EXTRACTED DATA:
--------------------------------------------------
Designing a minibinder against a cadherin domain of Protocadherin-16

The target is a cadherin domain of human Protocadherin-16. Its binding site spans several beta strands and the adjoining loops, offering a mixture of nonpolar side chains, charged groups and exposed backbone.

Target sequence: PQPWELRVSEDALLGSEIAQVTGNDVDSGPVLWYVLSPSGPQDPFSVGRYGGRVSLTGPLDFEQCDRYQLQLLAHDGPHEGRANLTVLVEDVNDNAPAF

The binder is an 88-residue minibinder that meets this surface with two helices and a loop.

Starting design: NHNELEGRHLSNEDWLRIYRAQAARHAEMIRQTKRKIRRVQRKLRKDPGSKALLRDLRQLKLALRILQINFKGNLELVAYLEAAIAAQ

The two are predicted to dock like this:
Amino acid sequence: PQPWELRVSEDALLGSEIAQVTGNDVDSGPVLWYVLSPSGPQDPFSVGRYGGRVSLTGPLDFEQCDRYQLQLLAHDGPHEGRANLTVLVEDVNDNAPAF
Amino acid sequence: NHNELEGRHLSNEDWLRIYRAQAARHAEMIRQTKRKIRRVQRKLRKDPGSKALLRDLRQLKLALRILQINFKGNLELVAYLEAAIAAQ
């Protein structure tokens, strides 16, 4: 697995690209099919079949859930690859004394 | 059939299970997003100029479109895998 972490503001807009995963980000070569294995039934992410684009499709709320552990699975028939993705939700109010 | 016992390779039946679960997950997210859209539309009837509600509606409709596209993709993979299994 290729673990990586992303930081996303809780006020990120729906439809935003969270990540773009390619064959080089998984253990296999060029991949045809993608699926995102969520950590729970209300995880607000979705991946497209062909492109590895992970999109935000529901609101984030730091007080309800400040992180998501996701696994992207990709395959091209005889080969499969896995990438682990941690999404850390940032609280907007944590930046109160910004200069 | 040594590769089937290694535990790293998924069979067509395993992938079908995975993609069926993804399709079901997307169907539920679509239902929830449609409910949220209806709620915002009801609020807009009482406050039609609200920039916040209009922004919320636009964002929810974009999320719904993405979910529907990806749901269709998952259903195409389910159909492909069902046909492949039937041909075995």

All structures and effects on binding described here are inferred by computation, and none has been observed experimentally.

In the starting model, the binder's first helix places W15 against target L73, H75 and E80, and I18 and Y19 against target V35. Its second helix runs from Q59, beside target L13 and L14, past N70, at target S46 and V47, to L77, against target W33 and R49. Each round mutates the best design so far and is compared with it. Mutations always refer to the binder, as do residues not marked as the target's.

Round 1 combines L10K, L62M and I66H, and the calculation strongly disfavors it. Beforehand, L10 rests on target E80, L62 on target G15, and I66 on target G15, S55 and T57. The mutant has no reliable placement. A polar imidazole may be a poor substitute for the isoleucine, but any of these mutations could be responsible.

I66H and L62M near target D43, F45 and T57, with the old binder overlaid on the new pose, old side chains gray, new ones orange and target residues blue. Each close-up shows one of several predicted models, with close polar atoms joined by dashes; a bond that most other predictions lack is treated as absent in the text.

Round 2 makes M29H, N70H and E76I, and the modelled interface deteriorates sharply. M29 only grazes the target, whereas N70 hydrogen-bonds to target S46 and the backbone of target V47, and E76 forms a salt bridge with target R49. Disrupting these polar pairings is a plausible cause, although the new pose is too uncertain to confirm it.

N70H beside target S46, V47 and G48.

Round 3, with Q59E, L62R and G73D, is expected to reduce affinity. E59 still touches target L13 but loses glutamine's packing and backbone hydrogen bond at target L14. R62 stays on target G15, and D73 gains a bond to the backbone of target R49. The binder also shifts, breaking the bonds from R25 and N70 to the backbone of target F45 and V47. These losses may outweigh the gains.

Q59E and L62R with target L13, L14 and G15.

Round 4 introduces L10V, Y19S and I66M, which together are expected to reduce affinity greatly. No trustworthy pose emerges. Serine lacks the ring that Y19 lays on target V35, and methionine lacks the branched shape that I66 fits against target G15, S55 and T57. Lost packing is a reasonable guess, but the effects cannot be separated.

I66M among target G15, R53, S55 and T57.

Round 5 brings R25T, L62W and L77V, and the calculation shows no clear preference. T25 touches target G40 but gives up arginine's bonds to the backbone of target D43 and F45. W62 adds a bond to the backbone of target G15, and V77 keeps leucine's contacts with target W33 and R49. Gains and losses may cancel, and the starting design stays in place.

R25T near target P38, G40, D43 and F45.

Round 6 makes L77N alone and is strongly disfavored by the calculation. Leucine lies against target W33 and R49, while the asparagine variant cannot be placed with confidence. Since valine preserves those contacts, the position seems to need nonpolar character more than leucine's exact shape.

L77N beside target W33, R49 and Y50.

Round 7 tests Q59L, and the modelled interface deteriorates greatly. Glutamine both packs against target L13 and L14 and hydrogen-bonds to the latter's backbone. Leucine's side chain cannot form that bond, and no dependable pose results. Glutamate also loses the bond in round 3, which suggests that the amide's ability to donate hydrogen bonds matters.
--------------------------------------------------
EXERCISE OBJECTIVE:
Everything from the line containing "structure tokens, strides" through the line containing "In the starting" in the material above should be retyped exactly, both ends included, and nothing more.

ANSWER FOR THIS EXERCISE:
């Protein structure tokens, strides 16, 4: 697995690209099919079949859930690859004394 | 059939299970997003100029479109895998 972490503001807009995963980000070569294995039934992410684009499709709320552990699975028939993705939700109010 | 016992390779039946679960997950997210859209539309009837509600509606409709596209993709993979299994 290729673990990586992303930081996303809780006020990120729906439809935003969270990540773009390619064959080089998984253990296999060029991949045809993608699926995102969520950590729970209300995880607000979705991946497209062909492109590895992970999109935000529901609101984030730091007080309800400040992180998501996701696994992207990709395959091209005889080969499969896995990438682990941690999404850390940032609280907007944590930046109160910004200069 | 040594590769089937290694535990790293998924069979067509395993992938079908995975993609069926993804399709079901997307169907539920679509239902929830449609409910949220209806709620915002009801609020807009009482406050039609609200920039916040209009922004919320636009964002929810974009999320719904993405979910529907990806749901269709998952259903195409389910159909492909069902046909492949039937041909075995």

All structures and effects on binding described here are inferred by computation, and none has been observed experimentally.

In the starting model, the binder's first helix places W15 against target L73, H75 and E80, and I18 and Y19 against target V35. Its second helix runs from Q59, beside target L13 and L14, past N70, at target S46 and V47, to L77, against target W33 and R49. Each round mutates the best design so far and is compared with it. Mutations always refer to the binder, as do residues not marked as the target's.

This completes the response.